沈寒舟站在那道光里,看着那些光点飘走。然后他转过身,继续往光的深处走。走了很久,走到尽头。尽头是一扇门,很小,很窄,只容一人通过。门上刻着三个字——“回魂处”。
他推开门,走进去。门后是另一个世界——湘西。山还是那些山,水还是那些水,树还是那些树,花还是那些花。有太阳,有月亮,有星星。有风,有雨,有雪。有活人,有死人,有魂。全在,全在这里,全在等他。
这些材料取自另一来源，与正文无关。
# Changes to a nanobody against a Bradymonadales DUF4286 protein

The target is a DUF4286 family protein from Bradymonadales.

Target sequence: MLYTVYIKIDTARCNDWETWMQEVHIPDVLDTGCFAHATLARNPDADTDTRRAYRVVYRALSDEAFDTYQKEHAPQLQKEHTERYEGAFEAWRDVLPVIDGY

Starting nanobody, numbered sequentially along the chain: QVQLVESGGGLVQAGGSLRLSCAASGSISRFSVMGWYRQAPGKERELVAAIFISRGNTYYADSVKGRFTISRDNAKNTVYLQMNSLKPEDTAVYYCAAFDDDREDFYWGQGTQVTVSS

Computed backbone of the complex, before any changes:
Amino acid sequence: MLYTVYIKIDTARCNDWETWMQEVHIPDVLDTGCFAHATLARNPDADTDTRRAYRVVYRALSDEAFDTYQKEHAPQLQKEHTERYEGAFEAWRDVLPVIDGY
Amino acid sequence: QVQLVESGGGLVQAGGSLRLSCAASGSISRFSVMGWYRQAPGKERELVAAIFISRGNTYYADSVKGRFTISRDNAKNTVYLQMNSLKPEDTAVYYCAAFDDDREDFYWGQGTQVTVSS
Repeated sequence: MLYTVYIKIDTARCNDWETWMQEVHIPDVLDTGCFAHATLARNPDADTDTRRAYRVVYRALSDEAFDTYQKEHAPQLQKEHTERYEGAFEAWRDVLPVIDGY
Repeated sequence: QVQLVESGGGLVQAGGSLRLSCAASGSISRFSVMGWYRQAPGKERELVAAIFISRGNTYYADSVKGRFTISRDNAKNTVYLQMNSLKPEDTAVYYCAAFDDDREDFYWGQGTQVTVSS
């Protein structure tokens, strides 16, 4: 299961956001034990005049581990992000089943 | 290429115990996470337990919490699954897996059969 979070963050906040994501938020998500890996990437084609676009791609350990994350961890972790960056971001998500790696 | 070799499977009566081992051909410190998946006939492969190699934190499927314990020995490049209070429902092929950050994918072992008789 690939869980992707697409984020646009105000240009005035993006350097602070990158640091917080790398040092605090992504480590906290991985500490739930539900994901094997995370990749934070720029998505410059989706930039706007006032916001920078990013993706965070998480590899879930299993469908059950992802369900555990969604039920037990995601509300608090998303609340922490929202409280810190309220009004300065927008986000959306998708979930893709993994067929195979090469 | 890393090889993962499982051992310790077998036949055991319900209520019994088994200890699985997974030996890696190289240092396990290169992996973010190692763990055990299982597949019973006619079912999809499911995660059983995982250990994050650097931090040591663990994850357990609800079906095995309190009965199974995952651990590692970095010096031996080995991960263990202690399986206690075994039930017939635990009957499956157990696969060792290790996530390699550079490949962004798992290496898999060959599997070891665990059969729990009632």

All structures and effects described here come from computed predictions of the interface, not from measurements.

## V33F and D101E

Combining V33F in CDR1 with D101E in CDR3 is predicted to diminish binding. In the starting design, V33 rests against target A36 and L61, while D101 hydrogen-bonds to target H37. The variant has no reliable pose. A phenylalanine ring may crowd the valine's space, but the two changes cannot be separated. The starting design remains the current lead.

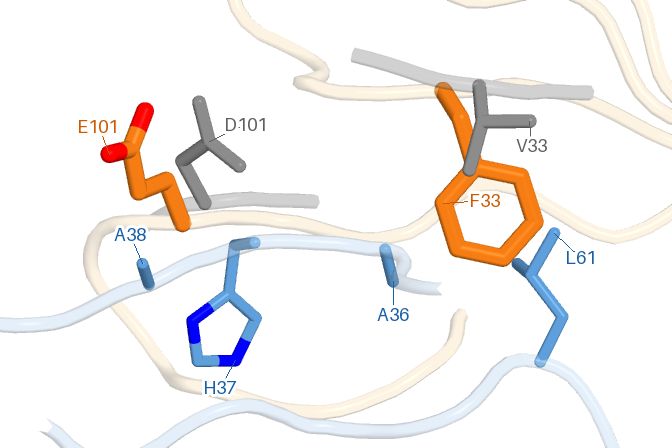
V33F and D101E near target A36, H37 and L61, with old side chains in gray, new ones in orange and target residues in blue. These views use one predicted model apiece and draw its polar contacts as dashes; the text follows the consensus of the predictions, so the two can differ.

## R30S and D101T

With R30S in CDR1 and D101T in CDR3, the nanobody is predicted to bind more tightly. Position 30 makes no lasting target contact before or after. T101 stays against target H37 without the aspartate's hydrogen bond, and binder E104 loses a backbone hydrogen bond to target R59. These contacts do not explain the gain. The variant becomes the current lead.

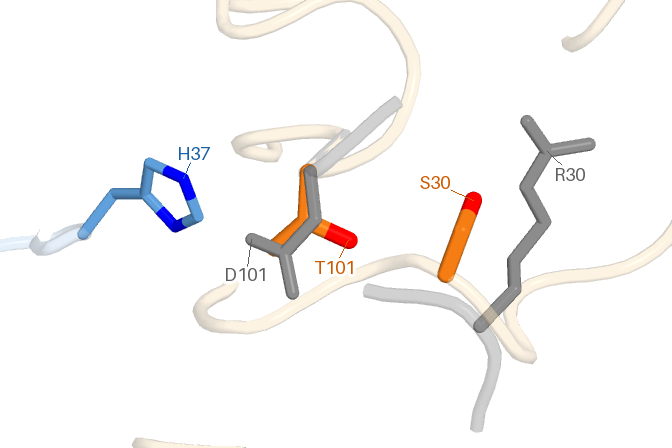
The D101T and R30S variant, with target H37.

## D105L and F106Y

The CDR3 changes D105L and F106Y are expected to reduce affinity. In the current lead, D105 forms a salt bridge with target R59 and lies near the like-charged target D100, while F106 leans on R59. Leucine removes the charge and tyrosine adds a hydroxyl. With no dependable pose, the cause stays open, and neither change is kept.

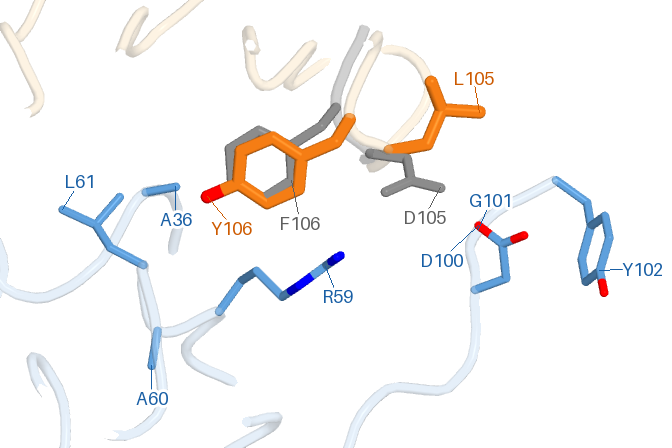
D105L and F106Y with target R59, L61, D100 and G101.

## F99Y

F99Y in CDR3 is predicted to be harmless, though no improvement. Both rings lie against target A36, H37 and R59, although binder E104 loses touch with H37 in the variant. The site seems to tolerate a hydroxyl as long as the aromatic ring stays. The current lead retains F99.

他站在湘西的土地上,低头看着自己的手。不透明了,是实的。他活过来了。那把刀还握在手里,刀身上的符文在发光,暗金色的光,一闪一闪。他抬起头,看着那片蓝天,看着那些青山,看着远处村庄里升起的炊烟。深吸一口气——是活人的味道,是家的味道。
他迈步,往山下走。走了几步,身后传来一个声音,很轻,很远,像风吹过湘西的山谷。“归位。”
他没有回头,只是继续往前走。走进阳光里,走进活人的世界,走进那个他该待的地方。